Stored data
========

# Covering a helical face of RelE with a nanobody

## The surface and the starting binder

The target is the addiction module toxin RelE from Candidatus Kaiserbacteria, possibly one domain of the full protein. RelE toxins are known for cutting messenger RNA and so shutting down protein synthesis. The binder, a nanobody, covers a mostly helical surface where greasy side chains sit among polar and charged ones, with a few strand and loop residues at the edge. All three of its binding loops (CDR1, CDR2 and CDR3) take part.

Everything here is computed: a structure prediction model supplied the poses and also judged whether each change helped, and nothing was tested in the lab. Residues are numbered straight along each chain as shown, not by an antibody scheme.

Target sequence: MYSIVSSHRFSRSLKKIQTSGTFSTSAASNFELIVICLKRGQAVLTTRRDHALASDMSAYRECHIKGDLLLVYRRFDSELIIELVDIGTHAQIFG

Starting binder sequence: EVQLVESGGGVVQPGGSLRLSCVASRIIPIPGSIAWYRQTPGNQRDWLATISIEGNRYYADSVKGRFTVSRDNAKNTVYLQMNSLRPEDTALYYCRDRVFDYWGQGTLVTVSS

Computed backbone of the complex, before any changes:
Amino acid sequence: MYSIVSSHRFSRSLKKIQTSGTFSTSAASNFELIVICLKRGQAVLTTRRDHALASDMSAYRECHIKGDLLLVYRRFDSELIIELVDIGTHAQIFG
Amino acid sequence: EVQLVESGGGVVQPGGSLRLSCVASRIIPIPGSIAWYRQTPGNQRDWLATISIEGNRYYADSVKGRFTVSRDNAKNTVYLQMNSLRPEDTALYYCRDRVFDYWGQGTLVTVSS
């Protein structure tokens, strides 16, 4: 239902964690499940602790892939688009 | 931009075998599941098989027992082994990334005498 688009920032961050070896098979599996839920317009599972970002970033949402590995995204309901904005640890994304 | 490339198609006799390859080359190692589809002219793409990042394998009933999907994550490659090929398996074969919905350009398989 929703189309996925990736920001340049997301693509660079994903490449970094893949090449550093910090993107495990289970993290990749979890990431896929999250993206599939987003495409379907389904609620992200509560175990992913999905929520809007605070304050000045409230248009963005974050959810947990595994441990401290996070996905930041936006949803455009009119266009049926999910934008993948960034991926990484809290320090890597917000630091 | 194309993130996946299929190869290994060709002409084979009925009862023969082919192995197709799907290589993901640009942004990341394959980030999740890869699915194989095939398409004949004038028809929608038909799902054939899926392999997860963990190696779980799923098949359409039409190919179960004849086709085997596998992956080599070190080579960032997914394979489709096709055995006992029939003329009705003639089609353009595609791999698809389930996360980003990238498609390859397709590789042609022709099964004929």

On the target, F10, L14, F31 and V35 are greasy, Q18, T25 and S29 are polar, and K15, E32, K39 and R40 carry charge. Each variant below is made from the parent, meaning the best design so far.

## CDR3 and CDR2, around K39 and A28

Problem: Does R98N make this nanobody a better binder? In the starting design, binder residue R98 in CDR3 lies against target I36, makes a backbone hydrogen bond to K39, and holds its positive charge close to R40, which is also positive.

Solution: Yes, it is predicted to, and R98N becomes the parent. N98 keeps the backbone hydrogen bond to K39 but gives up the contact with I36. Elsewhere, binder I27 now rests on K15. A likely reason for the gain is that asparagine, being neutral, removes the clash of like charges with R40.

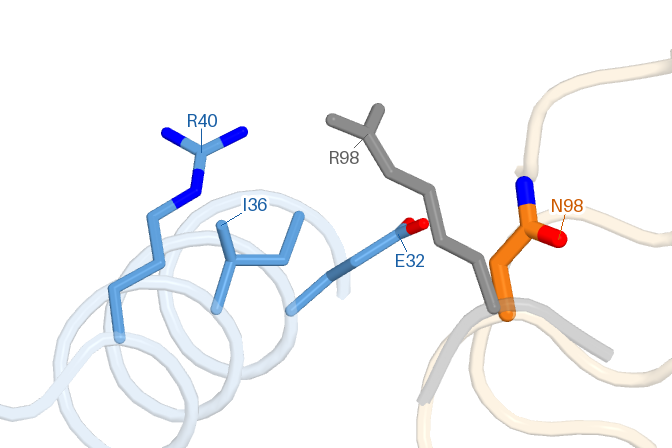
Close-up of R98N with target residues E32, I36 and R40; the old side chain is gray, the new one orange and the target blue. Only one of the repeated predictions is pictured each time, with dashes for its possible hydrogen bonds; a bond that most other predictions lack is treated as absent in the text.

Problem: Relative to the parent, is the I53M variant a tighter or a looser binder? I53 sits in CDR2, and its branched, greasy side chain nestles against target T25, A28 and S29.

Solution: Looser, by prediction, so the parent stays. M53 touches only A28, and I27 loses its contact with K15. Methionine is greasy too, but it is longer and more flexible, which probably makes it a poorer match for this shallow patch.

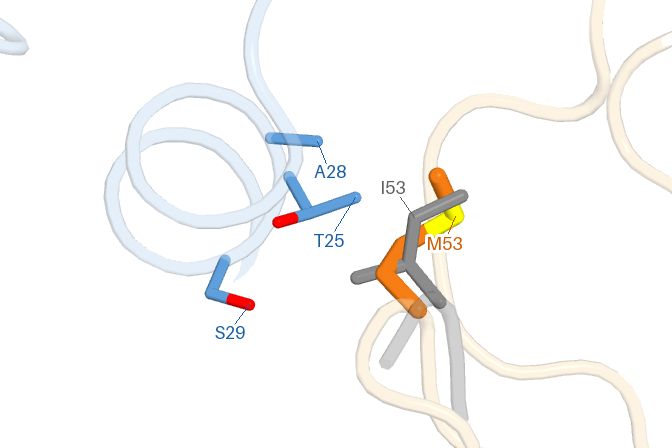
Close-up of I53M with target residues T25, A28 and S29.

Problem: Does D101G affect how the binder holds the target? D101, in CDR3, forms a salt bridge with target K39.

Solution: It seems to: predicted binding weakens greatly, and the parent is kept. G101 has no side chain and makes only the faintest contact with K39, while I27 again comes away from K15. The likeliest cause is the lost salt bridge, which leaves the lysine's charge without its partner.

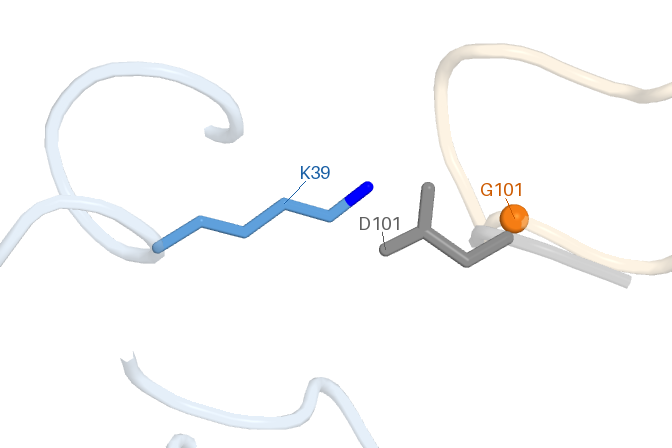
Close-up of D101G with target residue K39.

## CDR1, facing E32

========

Exercise description →
Every line of the data that includes the word "EVQLVESGGGVVQPGGSLRLSCVASRIIPIPGSIAWYRQTPGNQRDWLATISIEGNRYYADSVKGRFTVSRDNAKNTVYLQMNSLRPEDTALYYCRDRVFDYWGQGTLVTVSS" should be copied.

Result of this task →
Starting binder sequence: EVQLVESGGGVVQPGGSLRLSCVASRIIPIPGSIAWYRQTPGNQRDWLATISIEGNRYYADSVKGRFTVSRDNAKNTVYLQMNSLRPEDTALYYCRDRVFDYWGQGTLVTVSS
Amino acid sequence: EVQLVESGGGVVQPGGSLRLSCVASRIIPIPGSIAWYRQTPGNQRDWLATISIEGNRYYADSVKGRFTVSRDNAKNTVYLQMNSLRPEDTALYYCRDRVFDYWGQGTLVTVSS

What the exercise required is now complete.